Given that there is no cause of action under Sec. 1983 against the state actors, even proper allegations of conspiracy would not suffice to bring the private actors or immune parties within the ambit of Sec. 1983. Therefore, even if appellant's complaint had included more than conclusory allegations of collusion and conspiracy between the private defendants, the prosecutors and the local officials-which it did not-the Sec. 1983 claims against those parties would still be foreclosed by Heck.

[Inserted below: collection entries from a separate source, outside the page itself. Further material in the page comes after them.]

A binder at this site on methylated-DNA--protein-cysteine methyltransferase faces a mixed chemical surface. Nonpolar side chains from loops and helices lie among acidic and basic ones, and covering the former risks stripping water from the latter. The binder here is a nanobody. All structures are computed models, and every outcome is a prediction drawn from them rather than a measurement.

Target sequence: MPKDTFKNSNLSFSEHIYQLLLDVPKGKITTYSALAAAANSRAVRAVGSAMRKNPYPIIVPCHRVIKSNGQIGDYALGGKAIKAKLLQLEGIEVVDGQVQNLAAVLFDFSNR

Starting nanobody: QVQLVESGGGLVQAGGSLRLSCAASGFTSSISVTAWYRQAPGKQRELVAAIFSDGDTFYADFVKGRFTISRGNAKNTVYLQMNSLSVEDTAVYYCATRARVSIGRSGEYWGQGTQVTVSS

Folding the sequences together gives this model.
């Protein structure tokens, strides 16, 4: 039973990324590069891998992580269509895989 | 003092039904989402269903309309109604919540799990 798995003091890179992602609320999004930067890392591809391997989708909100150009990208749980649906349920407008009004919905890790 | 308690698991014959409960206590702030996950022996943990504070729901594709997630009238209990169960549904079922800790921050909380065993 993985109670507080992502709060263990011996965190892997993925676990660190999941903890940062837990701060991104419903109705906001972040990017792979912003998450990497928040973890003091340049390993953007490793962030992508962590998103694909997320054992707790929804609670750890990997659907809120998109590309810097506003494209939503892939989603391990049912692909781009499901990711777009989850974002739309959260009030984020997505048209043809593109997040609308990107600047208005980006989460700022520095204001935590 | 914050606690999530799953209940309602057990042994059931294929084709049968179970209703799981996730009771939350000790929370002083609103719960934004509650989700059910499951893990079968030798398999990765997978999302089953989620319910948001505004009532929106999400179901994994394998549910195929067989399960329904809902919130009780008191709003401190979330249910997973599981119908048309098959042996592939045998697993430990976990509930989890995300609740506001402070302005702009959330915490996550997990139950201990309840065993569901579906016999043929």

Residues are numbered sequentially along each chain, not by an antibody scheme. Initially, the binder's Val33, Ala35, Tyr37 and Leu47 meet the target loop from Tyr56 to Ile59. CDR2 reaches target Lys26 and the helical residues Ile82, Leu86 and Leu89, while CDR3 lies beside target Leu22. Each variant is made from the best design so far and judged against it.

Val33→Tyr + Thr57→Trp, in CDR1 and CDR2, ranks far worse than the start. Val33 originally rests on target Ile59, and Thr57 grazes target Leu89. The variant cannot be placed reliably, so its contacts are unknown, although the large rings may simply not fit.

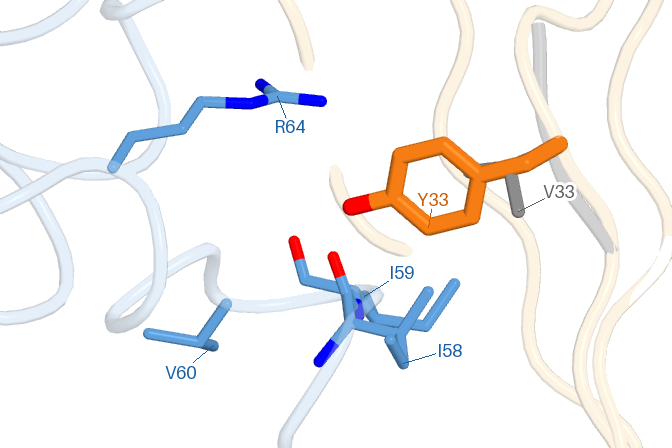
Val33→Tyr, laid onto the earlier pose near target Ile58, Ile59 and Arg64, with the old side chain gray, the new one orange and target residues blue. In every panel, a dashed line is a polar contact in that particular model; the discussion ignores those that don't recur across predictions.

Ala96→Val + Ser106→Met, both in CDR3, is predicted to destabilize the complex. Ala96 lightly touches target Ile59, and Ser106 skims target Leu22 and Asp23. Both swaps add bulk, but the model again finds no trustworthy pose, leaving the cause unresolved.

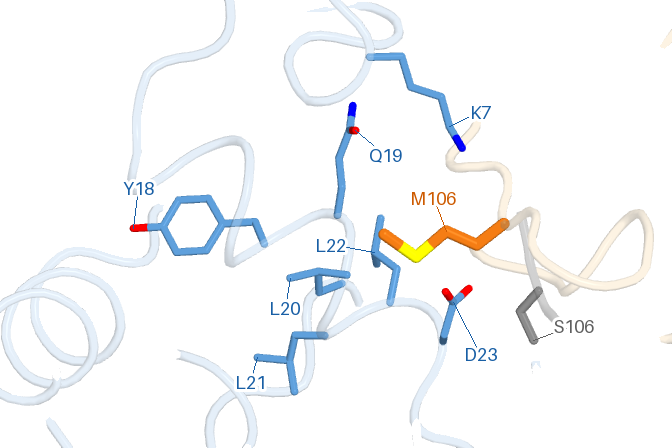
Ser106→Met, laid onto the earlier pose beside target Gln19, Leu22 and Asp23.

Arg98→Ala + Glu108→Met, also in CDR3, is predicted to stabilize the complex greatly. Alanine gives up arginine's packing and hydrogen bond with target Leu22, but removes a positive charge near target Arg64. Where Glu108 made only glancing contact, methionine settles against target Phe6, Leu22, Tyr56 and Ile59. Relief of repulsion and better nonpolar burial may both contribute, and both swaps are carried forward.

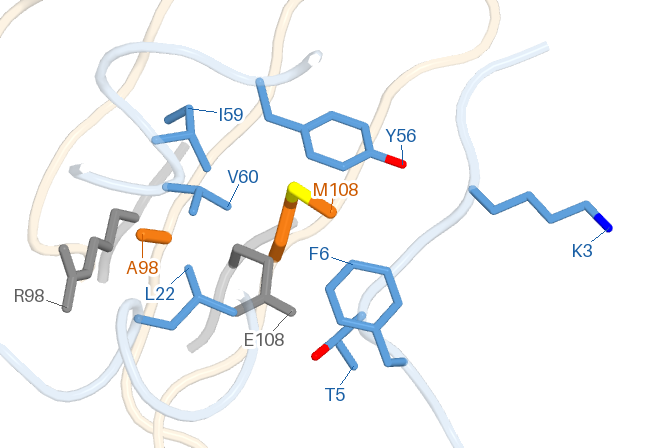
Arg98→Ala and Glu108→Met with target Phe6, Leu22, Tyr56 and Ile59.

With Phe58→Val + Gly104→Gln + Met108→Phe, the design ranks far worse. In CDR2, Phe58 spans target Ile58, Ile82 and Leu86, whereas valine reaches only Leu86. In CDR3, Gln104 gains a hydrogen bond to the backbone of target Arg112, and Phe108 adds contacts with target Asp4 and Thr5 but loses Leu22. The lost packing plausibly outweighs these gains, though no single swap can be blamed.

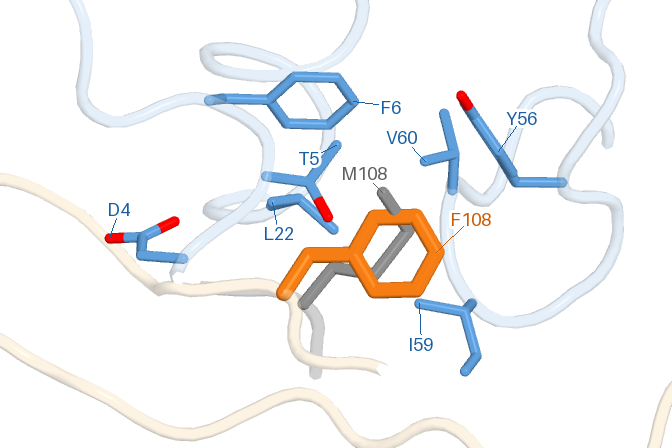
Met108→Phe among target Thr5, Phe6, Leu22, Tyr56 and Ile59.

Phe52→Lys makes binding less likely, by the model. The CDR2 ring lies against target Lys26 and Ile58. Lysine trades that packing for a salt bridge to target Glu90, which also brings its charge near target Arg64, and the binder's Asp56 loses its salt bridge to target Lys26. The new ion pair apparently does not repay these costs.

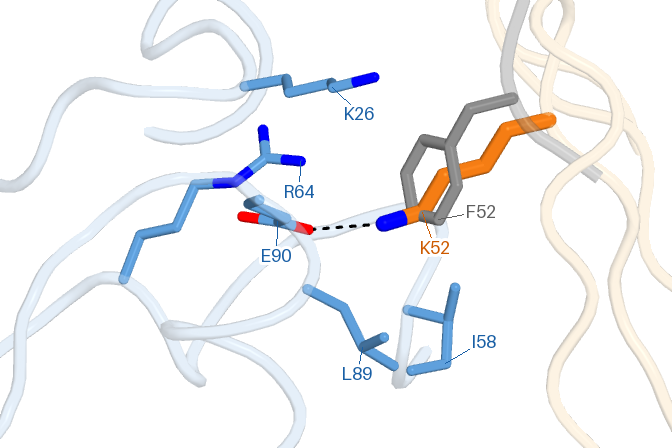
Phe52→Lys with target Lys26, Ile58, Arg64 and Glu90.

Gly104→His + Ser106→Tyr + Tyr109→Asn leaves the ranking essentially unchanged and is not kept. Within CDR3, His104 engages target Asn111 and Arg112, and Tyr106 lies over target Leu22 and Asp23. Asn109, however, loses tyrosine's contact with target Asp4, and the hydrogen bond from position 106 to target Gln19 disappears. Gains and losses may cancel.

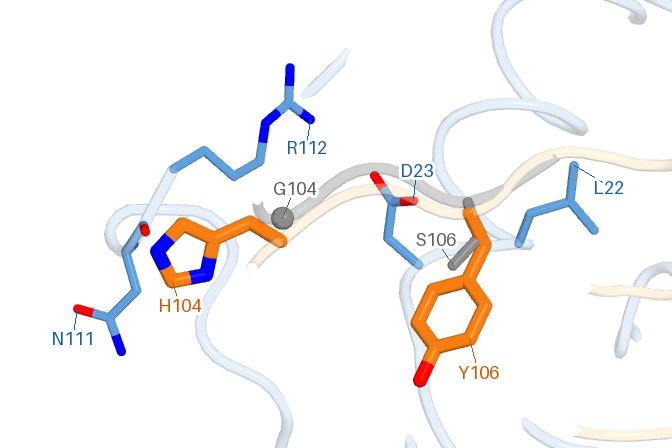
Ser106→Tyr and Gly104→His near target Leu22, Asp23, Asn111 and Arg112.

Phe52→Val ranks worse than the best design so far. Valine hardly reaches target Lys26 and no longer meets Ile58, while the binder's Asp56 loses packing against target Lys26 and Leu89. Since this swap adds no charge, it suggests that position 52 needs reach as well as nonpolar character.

We affirm the dismissal of appellant's claims under 42 U.S.C. Sec. 1985(3) and Sec. 1986 for essentially the reasons contained in the magistrate judge's order of November 3, 1993, which was adopted by the district court in an order dated December 8, 1993.
The district court order dated February 11, 1994, dismissing the complaint is affirmed.